What is the origin and purpose of Hoopdata?

Hoopdata was basically born out of me playing around in excel with a bunch of numbers and realizing that all of the advanced stats sites out there were missing a few crucial features (namely league averages and sort options). From there, I talked with Matt (Nolan, co-owner, programmer, and analyst) about getting the numbers online, and we then figured out with his programming skills, we could also parse play-by-play information to record stats that aren't available anywhere else. Everything else really grew from there.

Are there any mentors or inspirations behind your work?

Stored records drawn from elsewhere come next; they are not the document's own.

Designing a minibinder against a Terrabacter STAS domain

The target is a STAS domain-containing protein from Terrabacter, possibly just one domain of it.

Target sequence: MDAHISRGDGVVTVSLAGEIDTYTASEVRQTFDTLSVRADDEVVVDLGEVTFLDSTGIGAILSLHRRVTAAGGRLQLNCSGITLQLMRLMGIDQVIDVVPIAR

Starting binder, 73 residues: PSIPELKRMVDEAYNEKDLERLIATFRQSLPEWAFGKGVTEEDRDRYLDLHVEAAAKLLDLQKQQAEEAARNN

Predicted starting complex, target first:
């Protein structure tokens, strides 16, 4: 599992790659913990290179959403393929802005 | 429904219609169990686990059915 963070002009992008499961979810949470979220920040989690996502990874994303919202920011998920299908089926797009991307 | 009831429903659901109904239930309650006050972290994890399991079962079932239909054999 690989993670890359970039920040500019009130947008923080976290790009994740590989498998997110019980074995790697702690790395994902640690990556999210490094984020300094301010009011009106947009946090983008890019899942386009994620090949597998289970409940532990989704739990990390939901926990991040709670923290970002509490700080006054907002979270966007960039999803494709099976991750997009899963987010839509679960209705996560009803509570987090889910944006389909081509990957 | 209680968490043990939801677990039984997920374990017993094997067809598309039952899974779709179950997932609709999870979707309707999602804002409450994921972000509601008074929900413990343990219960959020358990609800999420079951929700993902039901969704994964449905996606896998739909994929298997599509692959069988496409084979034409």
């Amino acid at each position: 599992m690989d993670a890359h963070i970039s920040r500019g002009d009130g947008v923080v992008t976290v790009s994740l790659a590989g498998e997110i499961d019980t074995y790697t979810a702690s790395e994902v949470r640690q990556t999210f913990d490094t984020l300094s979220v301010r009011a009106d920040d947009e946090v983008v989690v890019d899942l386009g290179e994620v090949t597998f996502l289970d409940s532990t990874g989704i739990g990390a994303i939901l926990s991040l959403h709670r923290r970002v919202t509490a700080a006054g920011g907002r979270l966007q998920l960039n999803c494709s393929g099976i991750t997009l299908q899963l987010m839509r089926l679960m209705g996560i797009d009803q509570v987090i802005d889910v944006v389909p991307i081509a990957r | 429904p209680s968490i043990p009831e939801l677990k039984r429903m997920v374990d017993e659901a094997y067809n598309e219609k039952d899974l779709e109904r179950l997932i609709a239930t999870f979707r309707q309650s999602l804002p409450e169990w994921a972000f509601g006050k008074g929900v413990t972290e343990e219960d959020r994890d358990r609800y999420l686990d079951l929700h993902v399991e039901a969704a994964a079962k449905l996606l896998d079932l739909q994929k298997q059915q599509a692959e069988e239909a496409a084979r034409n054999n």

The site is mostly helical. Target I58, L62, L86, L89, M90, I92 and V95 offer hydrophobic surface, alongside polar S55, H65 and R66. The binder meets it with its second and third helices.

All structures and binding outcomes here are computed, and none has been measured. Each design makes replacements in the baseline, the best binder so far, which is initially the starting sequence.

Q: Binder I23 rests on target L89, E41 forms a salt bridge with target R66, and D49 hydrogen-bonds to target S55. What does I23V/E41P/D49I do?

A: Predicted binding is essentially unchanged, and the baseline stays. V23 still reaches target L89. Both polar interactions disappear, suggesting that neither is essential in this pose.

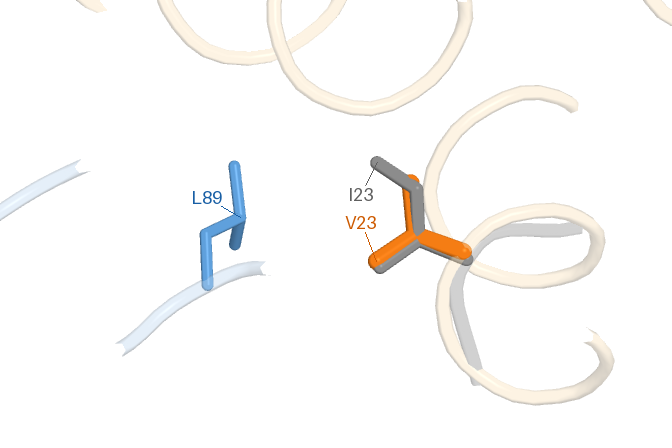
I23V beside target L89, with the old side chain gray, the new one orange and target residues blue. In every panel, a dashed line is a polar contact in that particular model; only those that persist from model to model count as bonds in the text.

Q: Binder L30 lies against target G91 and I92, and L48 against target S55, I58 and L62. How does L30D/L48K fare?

Mentors, no, but there's no denying that all the work we do is heavily influenced by the likes of John Hollinger, Dean Oliver, David Berri, and all of the great members of the apbrmetrics community. Funnily enough, though, I don't really consider myself a stats guy. Phil Jackson and Dean Smith's books have probably had a greater impact on my perspective of basketball from an analytical standpoint, for example.

Is this a full time job, full time passion, or both?

For me, it's part of a full time passion, which is the analysis of basketball, something I intend to make my career, and have been working towards for the past five years through my work at DraftExpress and Synergy Sports Technology. As for full time job, it's a good deal of work, but not to the point I'd call it a full time job, and I don't think either of us ever plan to make this a primary source of income.

What’s the most important thing for readers to understand about Hoopdata?

We're just trying to give our readers as much information as possible to be used for analyzing the NBA, and present it in a format that is highly accessible and easy to understand. The important thing to remember, though, is that basketball is a highly contextual game, and stats only tell a small part of the story. I think using our site is a great way to supplement what you see on the court, but statistical analysis will always be just that.

Where do you see the future of statistics and basketball analysis?

The NBA is a copycat league, and as teams like Houston continue to have success with their 29 million dollar rotation that has no lottery picks, just one former lottery pick, and only two players making the league average salary, eventually teams will catch on and try to emulate their decision-making. That said, while plenty of teams are likely to devote more efforts to statistical analysis in the near future, there will certainly be those that stubbornly leave themselves behind, and probably just as many who will misuse statistics in their attempts to emulate, leading to failure.

THHB thanks the entire Hoopdata team for their work and Mr. Treutlein for his time in responding to our questions. We wish them all the best in their efforts and look forward to their future work and features.